4) Other projects. Kelly's name is often heard in connection with Knowing, the Nicolas Cage vehicle that came out earlier this year. He was once attached as director (The Crow's Alex Proyas eventually did the deed), and he is listed as a screenwriter on the film some places, but not others. The confusion is just as well for my current thesis, since I actually liked Knowing. Then there are a couple other films he's produced through his production company, called Darko Entertainment, including World's Greatest Dad and I Hope They Serve Beer in Hell. I liked the former and did not see the latter, but I thought the trailer for the latter looked absolutely terrible (a bachelor party gone horribly wrong -- ho hum). It's funny, in looking up Kelly's credits, I see he is also listed as an executive producer on a film I'm going to be seeing this afternoon, in an advanced screening, called Rogue's Gallery. My wife works for/with one of the other executive producers, which is how we're getting in.
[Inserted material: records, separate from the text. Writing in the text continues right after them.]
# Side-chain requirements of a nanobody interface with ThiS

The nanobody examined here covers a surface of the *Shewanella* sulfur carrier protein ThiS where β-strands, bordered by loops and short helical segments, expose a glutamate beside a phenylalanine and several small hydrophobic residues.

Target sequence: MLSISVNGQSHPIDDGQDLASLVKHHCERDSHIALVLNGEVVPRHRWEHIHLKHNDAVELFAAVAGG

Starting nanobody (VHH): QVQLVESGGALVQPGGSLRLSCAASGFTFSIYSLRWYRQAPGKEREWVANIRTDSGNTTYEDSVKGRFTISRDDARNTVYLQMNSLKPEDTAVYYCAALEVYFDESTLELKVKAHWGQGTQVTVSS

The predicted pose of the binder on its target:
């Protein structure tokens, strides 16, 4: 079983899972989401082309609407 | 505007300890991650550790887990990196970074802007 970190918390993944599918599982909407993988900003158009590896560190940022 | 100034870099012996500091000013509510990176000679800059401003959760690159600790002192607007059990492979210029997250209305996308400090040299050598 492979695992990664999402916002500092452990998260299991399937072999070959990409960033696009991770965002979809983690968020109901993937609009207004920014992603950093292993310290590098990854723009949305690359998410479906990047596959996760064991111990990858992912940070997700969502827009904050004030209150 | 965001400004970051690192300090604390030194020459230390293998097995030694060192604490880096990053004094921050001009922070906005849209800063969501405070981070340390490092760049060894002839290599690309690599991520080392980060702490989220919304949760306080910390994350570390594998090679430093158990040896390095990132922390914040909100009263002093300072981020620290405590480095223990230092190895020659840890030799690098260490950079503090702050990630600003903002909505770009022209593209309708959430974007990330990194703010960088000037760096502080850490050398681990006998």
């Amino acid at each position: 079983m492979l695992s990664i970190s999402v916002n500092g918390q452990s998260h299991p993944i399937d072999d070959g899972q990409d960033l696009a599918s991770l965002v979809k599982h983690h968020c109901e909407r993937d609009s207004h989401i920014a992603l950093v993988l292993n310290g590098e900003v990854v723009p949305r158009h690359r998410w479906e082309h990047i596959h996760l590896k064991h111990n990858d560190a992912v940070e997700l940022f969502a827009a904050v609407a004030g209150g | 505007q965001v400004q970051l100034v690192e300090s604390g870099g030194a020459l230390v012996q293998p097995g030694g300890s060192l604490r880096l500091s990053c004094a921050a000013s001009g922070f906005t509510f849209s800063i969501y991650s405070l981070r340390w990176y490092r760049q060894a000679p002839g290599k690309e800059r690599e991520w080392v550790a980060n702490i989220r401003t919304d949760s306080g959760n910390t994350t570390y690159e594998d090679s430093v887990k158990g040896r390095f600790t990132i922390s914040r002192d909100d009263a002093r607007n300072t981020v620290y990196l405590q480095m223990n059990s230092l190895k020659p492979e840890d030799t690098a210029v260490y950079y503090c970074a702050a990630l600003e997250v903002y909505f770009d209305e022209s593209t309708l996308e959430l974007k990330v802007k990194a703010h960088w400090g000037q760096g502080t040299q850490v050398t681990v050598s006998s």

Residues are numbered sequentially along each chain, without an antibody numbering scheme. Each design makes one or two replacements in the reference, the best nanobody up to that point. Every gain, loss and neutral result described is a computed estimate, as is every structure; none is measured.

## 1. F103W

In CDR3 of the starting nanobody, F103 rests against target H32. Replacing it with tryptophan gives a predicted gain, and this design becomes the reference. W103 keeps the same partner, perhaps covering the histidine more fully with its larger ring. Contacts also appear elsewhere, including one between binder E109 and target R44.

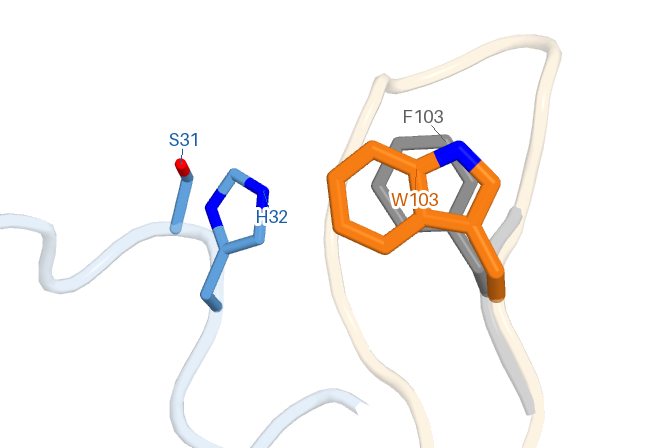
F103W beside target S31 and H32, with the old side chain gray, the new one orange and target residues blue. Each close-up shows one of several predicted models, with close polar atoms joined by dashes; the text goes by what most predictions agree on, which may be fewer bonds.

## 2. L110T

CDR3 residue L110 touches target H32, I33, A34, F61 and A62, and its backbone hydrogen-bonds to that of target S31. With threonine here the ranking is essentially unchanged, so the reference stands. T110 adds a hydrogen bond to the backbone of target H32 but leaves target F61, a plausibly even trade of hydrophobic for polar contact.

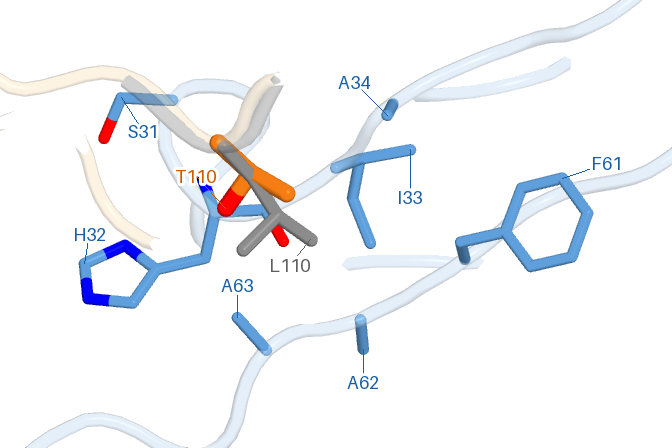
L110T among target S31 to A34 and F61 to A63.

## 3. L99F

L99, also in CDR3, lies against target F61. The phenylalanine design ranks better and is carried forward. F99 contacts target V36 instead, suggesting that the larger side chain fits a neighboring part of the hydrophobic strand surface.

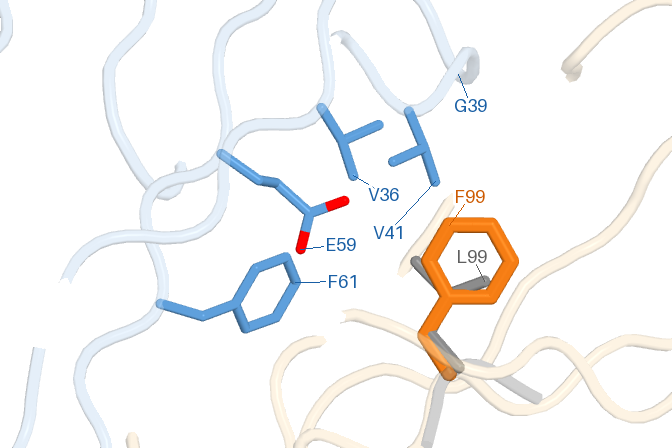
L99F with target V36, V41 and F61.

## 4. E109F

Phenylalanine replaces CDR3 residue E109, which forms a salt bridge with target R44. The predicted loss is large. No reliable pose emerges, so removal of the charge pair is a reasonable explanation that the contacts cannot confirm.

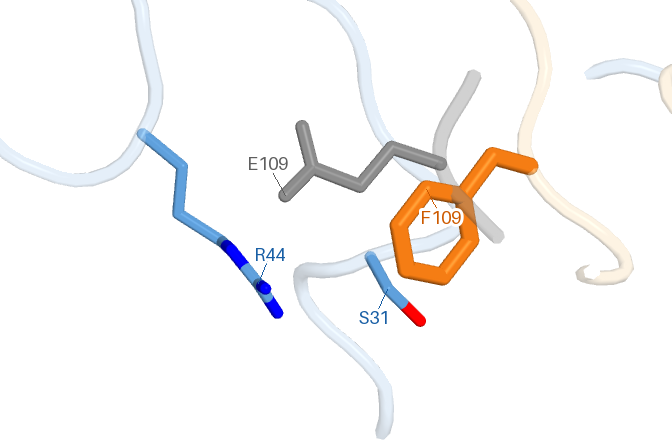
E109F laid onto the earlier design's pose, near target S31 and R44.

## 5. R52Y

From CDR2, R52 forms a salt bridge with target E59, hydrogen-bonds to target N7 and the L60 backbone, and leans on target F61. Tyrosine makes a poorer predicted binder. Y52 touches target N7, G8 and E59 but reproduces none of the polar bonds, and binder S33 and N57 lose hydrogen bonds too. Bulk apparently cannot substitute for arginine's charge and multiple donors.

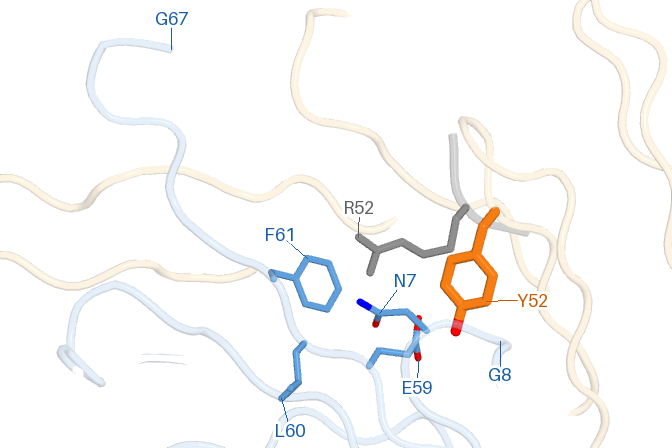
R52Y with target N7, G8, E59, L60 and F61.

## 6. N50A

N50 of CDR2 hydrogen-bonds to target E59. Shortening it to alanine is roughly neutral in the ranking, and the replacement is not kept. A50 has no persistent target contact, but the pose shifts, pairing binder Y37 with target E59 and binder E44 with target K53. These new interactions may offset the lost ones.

Since there are really only three main films after Darko where Kelly's been credited with a significant contribution -- one of which has not even come out yet -- it may be both premature and unfair for me to go on record as disappointed in him. After all, The Box could just as easily give me those Darko chills again. I should know, from plenty of experience, that films are often much better or much worse than they appear in their ads.

So instead of specifically indicting Kelly, let me just say this: It ain't easy being a genius. You have to keep following up and following up and following up, and any future project that isn't viewed as improving on your body of work, inevitably detracts from it instead. Maybe Kelly will never again make anything nearly so good as Donnie Darko. Since I currently have the film ranked as my third-favorite of all time, I could hardly blame him for this.

Here's hoping that Richard Kelly can settle somewhere in the middle -- that he can stop monkeying around with bombastic, untranslatable visions, in a vein effort to duplicate Darko, and can just be satisfied making solidly crafted movies instead.

Before he was the director of Donnie Darko, Kelly was just a film student at USC, a guy with two short films to his credit. He was human like the rest of us, and can be so again.